_RECORDS SHOWN_:
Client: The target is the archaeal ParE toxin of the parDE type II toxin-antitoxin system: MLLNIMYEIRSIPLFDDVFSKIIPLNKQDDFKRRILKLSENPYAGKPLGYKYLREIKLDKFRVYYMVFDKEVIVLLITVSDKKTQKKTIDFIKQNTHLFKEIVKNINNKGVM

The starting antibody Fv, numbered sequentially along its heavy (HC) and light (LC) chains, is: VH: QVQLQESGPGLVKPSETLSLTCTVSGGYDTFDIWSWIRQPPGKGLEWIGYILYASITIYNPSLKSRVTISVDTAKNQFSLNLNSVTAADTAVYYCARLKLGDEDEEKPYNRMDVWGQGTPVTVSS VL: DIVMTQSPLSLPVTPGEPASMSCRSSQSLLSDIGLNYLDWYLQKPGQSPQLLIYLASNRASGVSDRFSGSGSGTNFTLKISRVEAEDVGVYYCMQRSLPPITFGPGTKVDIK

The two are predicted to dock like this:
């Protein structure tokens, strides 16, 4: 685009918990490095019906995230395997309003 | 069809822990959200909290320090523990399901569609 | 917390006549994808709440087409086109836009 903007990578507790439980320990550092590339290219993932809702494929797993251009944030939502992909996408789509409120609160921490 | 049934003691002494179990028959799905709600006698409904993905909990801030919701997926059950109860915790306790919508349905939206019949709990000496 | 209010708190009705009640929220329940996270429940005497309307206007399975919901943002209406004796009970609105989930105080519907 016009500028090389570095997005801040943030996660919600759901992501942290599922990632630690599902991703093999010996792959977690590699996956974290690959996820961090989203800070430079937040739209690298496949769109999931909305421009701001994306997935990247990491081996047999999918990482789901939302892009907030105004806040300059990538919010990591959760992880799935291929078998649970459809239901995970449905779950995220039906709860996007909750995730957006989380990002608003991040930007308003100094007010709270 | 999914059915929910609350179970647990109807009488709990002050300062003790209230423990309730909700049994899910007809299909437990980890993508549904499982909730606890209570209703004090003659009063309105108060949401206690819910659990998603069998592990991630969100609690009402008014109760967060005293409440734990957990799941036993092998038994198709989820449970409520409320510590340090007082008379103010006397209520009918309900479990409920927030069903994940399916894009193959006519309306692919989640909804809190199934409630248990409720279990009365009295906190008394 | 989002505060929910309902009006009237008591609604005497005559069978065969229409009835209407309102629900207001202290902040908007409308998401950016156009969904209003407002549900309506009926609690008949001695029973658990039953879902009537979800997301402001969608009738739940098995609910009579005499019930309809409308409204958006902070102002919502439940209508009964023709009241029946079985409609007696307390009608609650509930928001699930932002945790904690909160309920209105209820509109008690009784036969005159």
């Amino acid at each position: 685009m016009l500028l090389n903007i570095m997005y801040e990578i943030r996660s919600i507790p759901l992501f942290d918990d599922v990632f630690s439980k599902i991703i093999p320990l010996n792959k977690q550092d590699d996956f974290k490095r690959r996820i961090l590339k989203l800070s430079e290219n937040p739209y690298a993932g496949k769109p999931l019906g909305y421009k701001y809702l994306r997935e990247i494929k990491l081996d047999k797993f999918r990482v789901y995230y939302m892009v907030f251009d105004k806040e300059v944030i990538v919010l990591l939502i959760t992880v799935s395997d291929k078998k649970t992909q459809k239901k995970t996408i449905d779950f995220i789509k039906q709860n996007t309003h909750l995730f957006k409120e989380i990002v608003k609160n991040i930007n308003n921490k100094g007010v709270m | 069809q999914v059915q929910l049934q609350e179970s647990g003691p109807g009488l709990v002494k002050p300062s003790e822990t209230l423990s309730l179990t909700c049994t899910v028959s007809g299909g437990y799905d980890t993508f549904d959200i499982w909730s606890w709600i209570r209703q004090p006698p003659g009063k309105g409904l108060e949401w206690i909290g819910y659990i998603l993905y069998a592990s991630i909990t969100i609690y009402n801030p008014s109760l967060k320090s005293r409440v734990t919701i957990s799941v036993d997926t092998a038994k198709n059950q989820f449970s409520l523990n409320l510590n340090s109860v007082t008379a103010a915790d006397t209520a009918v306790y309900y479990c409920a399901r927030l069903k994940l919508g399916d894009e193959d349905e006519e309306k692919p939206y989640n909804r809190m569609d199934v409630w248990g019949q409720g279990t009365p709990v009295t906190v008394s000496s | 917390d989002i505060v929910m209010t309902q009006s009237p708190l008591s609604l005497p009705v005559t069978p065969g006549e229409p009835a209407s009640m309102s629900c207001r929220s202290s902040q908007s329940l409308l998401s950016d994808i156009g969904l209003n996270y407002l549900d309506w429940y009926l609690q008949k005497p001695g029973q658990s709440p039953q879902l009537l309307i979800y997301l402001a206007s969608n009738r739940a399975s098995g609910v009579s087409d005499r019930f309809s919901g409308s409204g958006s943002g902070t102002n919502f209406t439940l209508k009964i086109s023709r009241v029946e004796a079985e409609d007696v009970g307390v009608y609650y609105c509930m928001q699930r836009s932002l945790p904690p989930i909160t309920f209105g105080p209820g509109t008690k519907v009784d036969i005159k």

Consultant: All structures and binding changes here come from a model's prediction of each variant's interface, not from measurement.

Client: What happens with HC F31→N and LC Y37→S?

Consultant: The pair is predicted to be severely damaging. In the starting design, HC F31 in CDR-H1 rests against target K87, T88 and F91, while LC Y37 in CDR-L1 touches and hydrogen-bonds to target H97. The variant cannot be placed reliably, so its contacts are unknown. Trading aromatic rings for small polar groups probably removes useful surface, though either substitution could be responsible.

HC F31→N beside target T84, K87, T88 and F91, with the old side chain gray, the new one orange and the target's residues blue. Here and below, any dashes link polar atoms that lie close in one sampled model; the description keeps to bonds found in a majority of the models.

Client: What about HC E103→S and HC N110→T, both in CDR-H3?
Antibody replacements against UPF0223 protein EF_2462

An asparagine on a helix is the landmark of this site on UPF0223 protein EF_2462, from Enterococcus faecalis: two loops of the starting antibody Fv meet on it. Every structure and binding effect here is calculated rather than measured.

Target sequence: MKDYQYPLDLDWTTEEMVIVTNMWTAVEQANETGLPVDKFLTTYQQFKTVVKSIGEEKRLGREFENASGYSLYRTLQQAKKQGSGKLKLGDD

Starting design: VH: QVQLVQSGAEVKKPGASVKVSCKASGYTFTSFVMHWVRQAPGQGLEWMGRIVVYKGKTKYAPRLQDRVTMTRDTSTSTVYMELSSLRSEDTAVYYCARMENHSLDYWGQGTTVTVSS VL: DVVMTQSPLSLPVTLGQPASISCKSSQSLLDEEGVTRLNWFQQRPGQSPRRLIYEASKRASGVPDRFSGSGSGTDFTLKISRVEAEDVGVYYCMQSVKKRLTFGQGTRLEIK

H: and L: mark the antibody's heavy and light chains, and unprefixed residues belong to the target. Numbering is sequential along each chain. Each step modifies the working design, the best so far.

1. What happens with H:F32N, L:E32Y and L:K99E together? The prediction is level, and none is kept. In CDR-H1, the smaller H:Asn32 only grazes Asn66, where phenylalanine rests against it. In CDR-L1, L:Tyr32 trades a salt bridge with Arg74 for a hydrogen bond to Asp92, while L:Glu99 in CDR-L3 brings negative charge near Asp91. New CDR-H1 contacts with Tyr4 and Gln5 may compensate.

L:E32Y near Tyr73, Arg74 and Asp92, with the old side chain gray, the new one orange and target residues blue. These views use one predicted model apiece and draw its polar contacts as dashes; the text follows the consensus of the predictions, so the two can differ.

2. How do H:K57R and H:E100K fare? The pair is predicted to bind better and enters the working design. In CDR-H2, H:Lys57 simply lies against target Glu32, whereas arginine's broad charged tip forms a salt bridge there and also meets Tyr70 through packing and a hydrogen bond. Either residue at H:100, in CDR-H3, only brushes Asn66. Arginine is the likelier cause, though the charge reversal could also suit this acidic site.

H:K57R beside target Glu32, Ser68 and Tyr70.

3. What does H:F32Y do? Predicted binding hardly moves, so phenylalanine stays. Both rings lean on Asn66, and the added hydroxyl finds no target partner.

_TASK STATEMENT_: Write out only the lines that run from the line containing "H: and L: mark" through the line containing "L:E32Y near Tyr73, Arg74", both included, exactly as they appear above.

_ANSWER BELOW_:
H: and L: mark the antibody's heavy and light chains, and unprefixed residues belong to the target. Numbering is sequential along each chain. Each step modifies the working design, the best so far.

1. What happens with H:F32N, L:E32Y and L:K99E together? The prediction is level, and none is kept. In CDR-H1, the smaller H:Asn32 only grazes Asn66, where phenylalanine rests against it. In CDR-L1, L:Tyr32 trades a salt bridge with Arg74 for a hydrogen bond to Asp92, while L:Glu99 in CDR-L3 brings negative charge near Asp91. New CDR-H1 contacts with Tyr4 and Gln5 may compensate.

L:E32Y near Tyr73, Arg74 and Asp92, with the old side chain gray, the new one orange and target residues blue. These views use one predicted model apiece and draw its polar contacts as dashes; the text follows the consensus of the predictions, so the two can differ.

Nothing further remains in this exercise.